Kurasa Papa mengangankan aku dan Esme mampu meneruskan antusiasme Nenek dalam menjalani kehidupan. Karena dia selalu berkata, "Kalian harus dihormati, bagaimana pun caranya. Jadilah wanita independen yang sukses, tidak harus melihat lelaki sebagai satu-satunya sumber kehidupan.
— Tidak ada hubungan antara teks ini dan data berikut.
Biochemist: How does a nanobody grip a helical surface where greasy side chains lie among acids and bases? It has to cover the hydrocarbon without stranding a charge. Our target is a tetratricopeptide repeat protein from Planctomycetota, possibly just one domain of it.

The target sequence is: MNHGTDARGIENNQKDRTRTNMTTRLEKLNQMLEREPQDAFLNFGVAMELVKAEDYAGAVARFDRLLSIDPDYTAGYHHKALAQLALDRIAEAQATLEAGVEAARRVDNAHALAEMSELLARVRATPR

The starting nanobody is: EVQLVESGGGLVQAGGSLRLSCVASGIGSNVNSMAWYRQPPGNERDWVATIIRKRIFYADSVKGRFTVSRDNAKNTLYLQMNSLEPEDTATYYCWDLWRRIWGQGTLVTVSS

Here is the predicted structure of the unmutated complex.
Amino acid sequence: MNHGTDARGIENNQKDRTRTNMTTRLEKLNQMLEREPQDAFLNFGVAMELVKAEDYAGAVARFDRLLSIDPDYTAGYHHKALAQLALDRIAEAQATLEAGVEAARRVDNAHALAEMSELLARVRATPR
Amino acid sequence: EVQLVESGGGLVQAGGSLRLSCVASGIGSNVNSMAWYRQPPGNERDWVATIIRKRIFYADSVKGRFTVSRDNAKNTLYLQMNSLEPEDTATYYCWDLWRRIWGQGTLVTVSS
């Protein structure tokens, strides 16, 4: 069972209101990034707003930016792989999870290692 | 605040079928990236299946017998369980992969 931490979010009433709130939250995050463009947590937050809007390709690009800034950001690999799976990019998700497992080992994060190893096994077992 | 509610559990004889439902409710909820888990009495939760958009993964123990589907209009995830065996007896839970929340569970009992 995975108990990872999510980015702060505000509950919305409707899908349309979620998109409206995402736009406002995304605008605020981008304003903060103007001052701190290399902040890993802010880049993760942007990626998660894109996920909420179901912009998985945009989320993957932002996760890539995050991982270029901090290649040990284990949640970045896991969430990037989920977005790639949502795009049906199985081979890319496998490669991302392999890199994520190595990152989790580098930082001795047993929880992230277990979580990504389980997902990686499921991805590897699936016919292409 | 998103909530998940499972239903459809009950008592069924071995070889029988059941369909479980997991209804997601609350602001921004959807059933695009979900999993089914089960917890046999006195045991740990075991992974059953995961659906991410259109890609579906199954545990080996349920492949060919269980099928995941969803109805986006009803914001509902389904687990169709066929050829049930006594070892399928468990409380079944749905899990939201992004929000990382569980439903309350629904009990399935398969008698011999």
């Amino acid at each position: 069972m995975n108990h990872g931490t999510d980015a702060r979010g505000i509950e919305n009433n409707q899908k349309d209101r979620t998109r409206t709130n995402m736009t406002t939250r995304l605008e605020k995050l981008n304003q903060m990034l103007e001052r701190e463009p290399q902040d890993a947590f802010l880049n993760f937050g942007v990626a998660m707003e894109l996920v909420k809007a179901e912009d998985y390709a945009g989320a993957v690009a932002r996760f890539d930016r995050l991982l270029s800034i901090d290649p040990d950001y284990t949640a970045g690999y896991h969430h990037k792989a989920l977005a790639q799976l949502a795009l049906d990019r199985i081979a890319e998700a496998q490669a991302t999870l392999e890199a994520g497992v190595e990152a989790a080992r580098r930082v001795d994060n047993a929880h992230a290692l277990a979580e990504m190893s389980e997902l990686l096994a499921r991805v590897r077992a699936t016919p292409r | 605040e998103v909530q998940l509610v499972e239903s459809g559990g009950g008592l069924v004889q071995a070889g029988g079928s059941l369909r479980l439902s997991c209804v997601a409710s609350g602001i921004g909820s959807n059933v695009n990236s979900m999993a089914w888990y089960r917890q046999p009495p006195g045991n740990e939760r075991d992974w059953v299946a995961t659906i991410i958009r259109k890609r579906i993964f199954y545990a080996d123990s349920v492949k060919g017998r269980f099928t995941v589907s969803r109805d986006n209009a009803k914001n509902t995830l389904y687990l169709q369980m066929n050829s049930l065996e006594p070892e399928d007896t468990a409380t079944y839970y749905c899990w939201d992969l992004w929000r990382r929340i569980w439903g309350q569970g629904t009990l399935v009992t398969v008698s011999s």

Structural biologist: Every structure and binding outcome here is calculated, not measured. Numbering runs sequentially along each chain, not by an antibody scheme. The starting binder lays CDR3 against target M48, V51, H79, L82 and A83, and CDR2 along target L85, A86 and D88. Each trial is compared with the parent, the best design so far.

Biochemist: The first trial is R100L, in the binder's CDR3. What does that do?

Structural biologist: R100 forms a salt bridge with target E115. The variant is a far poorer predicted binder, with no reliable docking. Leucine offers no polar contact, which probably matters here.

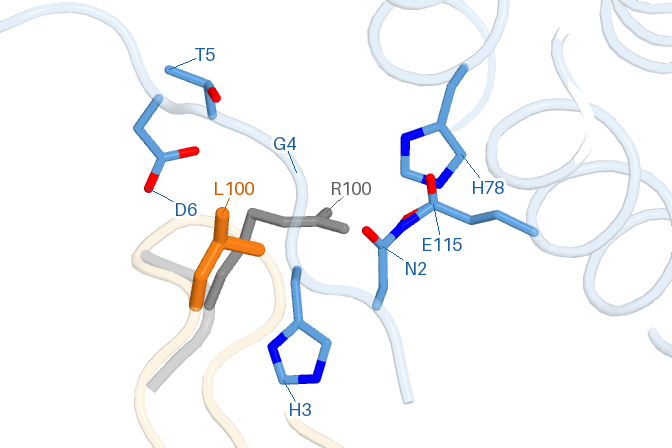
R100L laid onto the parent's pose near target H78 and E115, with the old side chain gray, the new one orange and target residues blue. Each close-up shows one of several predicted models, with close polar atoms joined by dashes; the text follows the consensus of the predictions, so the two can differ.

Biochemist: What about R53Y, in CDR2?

Untuk kalian berdua, seorang laki-laki cukup sebagai pelengkap saja."
Ya, ada suatu masa saat Papa benar-benar nyata, hadir dalam konteks kehidupanku, membagi waktu demi menghaturkan beragam stori, nasihat, dan memastikan bahwa aku bertransformasi dari adolesens fluktuatif menjadi sosok wanita kualitatif.
Namun, bodoh sekali untuk berpikir bahwa aku memang memenuhi kriteria, karena jika iya, dari awal Papa pasti melibatkanku juga dalam bisnis keluarga, bukan hanya kakak kandungku.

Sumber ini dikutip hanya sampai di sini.